*PROVIDED RECORDS*
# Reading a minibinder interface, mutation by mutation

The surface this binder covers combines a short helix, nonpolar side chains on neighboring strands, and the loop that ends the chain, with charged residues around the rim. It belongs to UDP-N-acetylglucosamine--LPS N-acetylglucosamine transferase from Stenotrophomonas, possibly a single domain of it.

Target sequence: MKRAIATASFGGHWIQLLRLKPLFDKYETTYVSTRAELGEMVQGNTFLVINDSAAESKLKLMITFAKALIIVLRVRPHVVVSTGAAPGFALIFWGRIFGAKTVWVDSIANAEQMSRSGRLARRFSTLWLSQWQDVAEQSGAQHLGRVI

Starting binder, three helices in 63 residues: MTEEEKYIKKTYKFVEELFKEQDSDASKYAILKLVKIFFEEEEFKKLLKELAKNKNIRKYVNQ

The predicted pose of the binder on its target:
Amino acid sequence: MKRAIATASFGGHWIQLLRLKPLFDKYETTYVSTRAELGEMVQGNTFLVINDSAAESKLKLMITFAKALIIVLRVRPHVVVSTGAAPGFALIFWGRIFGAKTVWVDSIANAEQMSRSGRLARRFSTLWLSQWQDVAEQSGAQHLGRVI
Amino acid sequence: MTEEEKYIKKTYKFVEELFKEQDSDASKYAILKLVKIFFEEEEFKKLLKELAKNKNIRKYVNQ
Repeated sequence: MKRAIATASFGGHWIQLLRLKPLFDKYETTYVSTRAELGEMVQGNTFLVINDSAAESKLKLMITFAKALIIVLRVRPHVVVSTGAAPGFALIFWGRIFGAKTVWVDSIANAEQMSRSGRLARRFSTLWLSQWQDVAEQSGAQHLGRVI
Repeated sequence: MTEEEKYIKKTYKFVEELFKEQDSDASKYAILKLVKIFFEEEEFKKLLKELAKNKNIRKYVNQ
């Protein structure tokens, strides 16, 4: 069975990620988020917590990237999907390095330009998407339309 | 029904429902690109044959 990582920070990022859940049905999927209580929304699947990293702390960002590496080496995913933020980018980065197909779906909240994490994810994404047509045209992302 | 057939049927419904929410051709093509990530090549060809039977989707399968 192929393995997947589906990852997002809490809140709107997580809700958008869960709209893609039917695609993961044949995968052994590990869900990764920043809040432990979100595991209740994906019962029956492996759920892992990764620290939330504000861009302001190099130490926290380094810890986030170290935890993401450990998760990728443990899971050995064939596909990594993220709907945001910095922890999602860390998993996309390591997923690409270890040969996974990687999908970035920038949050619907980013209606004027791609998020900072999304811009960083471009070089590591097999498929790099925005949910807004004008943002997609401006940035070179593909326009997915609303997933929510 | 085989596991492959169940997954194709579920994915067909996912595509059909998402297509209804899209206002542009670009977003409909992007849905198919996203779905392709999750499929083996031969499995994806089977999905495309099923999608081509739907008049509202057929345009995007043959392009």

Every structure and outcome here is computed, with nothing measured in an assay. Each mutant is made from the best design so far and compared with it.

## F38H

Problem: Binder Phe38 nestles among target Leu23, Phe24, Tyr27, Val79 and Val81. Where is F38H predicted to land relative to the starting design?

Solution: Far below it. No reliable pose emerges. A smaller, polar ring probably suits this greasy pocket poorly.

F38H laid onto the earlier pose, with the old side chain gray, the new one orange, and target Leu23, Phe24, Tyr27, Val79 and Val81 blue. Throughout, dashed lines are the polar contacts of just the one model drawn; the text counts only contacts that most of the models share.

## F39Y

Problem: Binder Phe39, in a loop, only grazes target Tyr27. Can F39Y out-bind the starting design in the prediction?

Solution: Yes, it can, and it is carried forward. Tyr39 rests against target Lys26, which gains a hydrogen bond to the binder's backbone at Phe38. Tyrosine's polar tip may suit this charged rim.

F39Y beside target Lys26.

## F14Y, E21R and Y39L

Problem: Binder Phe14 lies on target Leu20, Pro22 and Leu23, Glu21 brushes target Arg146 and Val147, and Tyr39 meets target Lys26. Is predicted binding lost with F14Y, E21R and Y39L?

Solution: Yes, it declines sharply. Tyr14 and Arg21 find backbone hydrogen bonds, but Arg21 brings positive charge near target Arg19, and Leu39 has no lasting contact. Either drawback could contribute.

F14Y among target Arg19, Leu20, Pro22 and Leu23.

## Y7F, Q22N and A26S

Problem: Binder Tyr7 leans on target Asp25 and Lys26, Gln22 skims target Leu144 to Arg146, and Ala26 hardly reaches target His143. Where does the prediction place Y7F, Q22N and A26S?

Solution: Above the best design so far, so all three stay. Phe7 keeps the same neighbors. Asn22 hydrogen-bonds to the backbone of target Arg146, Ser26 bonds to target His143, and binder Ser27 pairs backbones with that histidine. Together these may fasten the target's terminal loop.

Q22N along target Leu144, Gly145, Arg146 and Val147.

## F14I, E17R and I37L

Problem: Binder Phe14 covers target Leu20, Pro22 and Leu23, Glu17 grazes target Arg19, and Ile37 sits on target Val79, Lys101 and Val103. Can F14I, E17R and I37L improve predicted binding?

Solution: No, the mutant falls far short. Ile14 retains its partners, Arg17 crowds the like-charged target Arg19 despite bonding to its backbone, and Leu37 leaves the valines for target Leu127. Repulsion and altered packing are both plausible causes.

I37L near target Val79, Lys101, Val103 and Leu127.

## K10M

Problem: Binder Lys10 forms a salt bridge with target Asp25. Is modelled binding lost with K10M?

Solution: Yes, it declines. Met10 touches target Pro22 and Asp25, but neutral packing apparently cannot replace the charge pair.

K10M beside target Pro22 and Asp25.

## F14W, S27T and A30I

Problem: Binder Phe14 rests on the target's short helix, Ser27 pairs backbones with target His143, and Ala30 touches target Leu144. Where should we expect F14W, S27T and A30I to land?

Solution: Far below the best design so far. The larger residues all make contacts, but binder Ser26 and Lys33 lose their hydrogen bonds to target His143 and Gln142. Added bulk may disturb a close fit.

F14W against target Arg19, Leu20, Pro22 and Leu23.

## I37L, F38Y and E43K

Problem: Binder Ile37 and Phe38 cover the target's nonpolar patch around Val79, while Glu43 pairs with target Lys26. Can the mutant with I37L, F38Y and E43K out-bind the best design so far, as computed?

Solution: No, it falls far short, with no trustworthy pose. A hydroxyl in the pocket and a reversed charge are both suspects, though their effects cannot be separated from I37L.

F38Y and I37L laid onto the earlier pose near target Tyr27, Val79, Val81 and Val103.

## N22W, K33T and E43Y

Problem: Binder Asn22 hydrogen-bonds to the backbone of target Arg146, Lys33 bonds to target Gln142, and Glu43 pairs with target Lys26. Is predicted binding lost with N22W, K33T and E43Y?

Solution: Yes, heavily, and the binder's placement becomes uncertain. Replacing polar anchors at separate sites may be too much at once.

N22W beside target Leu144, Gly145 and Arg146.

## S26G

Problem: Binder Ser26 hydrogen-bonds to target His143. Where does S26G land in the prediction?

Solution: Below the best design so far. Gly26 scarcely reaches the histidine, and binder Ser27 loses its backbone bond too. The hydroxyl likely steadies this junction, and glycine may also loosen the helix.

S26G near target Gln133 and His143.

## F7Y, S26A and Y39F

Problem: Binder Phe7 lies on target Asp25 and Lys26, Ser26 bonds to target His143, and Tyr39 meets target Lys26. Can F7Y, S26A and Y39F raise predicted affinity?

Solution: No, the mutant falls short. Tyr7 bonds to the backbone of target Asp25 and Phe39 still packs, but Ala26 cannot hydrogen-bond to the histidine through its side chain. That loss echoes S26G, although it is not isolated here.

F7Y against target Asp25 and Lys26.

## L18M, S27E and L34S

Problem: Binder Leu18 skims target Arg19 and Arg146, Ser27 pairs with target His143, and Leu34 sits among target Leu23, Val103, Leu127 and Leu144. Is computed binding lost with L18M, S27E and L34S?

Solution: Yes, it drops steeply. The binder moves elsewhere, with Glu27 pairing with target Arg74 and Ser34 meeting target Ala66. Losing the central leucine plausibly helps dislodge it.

*DIRECTIONS FOR THIS TASK*
Above are the records. Print exactly, and only, the lines from the line with "Solution: Below the" to the line with "## F7Y, S26A and Y39F", both inclusive.

*PROBLEM SOLUTION*
Solution: Below the best design so far. Gly26 scarcely reaches the histidine, and binder Ser27 loses its backbone bond too. The hydroxyl likely steadies this junction, and glycine may also loosen the helix.

S26G near target Gln133 and His143.

## F7Y, S26A and Y39F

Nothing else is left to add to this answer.